Understanding Advance Tax: Nithin Kamath of Zerodha Offers Insights for Traders

As the deadline for filing advance tax approaches on March 15, Nithin Kamath, co-founder and CEO of Zerodha, shares valuable insights to help traders steer clear of potential notices and penalties.

Advance tax, often overlooked by traders accustomed to annual tax practices, entails paying taxes in instalments rather than in a lump sum. Kamath emphasizes the significance of understanding one’s tax liability, particularly for individuals with estimated tax dues of Rs 10,000 or more, primarily arising from capital gains.

What is Advance Tax?

Advance tax, also known as earn tax, requires taxpayers to make four instalment payments within specified deadlines set by the income tax department. These payments are obligatory for businesses, salaried employees, and freelancers alike.

For the financial year 2023-24, taxpayers are required to:

  1. Pay 15 percent of their advance tax by June 15
  2. Pay 45 percent of advance tax (minus any tax already paid) by September 15
  3. Pay 75 percent of advance tax (excluding previous payments) by December 15
  4. Pay the remaining or 100 percent of advance tax by March 15.

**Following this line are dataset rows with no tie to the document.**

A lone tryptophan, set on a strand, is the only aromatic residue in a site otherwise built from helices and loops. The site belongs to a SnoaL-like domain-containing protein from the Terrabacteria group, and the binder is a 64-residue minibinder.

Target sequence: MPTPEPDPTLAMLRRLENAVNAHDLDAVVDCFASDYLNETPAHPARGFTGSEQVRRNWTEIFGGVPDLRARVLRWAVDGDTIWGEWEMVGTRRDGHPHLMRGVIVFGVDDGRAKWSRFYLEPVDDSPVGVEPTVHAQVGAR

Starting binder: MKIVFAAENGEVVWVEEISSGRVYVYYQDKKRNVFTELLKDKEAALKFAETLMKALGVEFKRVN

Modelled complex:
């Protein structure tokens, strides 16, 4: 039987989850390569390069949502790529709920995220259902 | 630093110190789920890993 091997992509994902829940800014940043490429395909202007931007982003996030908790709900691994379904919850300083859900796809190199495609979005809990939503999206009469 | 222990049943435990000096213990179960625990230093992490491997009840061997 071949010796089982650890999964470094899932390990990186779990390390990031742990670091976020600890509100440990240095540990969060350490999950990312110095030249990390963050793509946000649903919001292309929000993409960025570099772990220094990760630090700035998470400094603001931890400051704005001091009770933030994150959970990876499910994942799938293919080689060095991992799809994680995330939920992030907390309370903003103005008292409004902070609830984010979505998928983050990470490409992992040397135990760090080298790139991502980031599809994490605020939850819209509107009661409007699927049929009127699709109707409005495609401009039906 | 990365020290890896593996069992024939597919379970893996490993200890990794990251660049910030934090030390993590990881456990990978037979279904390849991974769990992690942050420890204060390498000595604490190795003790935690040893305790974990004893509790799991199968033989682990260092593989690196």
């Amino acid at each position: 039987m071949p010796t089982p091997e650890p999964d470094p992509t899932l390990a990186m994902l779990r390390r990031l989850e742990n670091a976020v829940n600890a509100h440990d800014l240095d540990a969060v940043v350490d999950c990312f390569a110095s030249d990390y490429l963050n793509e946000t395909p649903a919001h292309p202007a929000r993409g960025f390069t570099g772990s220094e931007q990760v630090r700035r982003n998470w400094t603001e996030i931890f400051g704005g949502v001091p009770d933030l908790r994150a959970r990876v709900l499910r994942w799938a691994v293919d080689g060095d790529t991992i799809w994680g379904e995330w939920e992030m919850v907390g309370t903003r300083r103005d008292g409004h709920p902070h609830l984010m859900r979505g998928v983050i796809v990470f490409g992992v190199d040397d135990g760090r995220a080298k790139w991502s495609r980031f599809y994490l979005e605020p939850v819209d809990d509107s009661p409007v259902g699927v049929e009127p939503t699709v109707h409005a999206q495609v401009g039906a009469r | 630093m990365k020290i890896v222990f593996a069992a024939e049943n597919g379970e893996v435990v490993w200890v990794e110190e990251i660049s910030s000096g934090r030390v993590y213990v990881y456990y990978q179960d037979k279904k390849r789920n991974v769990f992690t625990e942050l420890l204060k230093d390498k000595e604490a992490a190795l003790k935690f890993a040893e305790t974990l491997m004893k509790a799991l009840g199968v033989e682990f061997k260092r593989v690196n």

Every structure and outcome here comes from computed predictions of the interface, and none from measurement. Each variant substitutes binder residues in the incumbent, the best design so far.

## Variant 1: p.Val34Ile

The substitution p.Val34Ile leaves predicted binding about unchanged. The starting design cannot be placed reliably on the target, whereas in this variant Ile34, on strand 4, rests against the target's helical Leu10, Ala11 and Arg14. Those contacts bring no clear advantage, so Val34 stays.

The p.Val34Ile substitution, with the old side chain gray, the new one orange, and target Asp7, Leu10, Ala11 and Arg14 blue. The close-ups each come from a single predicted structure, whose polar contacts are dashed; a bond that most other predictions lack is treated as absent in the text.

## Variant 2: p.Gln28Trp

Understanding Taxable Income:

Kamath underscores that profits derived from Futures and Options (F&O) trading and intraday trading constitute business income for traders. According to Section 208 of the Income Tax Act, individuals with an estimated tax liability exceeding Rs 10,000 are obligated to pay advance tax.

How to Pay Advance Tax:

Taxpayers have the option to pay advance tax through offline or online channels. Offline payments can be made via over-the-counter options such as RTGS/NEFT at bank branches. Alternatively, online payments can be facilitated through the e-filing portal, where individuals can select the e-Pay option under Quick Links.

Consequences of Non-Payment:

Failure to pay advance tax by March 31 incurs an interest penalty of 1 percent on the unpaid amount. To avoid such penalties, Kamath advises traders to adhere to the prescribed deadlines and fulfil their tax obligations promptly.

In a bid to facilitate taxpayers, the Income Tax department has introduced a feature on the e-filing portal allowing corrections to online challans for ITR within 30 days, enabling adjustments to assessment year, major head, and minor head.